= NoSo =

American musician

Baek Hwong (born 1997), known professionally as NoSo, is a Korean-American singer-songwriter, guitarist, producer, and composer. NoSo is known for their 2022 debut album, Stay Proud of Me.

== Early life and influences ==
NoSo was born Baek Hwong on May 14, 1997, in Chicago, Illinois. They grew up attending a music festival at a venue where musicians such as B. B. King, Bonnie Raitt, and Aretha Franklin performed. They participated in theater classes during their childhood and performed in productions such as West Side Story.

At 12, NoSo decided to pursue their own musical endeavors. They initially took guitar lessons at a local music store before deciding to learn to play the guitar on their own in their family's basement. When they were 16, NoSo moved to Los Angeles and began writing music. Eventually, NoSo pursued their undergraduate education at the University of Southern California's Thornton School of Music, where they studied popular music.

== Career ==
NoSo signed with Partisan Records under the stage name NoSo.

In 2019, NoSo participated in NPR Music's Tiny Desk Concert.

NoSo's debut album is entitled Stay Proud of Me. NoSo began to lay the groundwork for their debut album in 2017, and eventually recorded the work in their family's condominium during the COVID-19 quarantine. The guitar-led album was released on July 8, 2022, as a coming-of-age story that encapsulates NoSo's experiences with their gender and racial identity. The cover art for the album was inspired by Korean records from the 1980s that NoSo's parents played for them when they were younger.

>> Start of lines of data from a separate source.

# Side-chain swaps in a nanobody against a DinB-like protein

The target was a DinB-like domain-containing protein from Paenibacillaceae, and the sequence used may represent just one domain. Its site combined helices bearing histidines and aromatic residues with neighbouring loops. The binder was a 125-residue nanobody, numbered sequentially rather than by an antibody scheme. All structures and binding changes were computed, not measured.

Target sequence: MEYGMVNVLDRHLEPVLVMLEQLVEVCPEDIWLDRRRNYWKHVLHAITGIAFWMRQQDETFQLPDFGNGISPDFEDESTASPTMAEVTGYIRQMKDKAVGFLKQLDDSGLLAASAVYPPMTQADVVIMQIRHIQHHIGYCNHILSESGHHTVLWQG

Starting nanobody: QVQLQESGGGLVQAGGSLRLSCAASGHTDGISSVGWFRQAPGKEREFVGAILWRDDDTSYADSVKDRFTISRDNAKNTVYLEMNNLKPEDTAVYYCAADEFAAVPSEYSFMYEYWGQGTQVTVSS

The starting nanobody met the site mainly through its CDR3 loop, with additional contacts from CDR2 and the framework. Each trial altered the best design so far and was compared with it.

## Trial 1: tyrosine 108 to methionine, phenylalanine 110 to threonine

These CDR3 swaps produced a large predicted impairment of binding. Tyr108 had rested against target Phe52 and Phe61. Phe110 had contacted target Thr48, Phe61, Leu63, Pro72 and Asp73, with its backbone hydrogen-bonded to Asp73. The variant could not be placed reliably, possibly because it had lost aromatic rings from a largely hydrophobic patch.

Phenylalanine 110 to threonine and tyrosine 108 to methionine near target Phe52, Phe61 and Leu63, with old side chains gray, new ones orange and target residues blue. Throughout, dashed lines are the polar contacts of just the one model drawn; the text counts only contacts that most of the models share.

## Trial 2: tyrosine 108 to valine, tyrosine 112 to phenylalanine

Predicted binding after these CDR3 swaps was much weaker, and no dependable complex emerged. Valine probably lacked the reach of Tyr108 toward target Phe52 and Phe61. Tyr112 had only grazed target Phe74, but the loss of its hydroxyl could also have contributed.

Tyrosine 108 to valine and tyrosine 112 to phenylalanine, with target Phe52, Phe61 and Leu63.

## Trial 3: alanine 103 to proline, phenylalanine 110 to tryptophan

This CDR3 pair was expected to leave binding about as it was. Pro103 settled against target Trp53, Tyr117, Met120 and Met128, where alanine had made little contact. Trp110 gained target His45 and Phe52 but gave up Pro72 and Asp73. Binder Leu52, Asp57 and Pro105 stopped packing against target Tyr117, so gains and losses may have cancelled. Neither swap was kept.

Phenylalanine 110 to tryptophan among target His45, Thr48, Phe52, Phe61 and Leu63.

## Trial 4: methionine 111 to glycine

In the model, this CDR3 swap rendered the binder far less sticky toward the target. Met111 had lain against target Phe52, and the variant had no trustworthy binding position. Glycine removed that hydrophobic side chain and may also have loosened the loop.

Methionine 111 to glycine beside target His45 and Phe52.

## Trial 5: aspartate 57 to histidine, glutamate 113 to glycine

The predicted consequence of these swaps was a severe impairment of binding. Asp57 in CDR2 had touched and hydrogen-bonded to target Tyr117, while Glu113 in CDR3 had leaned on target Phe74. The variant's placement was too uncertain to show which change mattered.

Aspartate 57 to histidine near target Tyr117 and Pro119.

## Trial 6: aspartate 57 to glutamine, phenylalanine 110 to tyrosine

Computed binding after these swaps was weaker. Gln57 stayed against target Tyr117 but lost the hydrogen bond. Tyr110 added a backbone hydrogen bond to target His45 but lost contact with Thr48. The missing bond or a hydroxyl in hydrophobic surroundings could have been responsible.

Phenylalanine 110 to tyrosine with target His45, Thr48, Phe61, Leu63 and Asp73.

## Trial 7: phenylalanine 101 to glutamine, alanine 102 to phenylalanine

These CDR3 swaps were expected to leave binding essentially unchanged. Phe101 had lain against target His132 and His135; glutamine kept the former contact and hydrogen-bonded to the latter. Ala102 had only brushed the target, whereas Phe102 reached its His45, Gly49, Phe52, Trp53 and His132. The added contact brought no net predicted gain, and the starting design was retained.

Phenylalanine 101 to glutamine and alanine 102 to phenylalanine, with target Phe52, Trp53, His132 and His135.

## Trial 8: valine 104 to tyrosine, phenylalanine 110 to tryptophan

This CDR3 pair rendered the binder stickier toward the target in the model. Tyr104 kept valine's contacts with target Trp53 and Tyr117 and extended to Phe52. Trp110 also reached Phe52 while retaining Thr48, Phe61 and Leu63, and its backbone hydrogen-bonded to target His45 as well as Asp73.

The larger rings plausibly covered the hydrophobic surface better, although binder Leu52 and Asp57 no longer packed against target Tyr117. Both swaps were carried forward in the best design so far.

NoSo has described songwriting as a means of exploring and articulating their transgender identity. Several songs draw from their experiences as a trans Korean American raised in a predominantly White community. They wrote the song "Parasites" while recovering from gender-affirming top surgery.

For their sophomore album, When Are You Leaving?, Hwong told Argus Far that Wong Kar-wai's "visual aesthetics inspired the album cover and the moodiness of the record."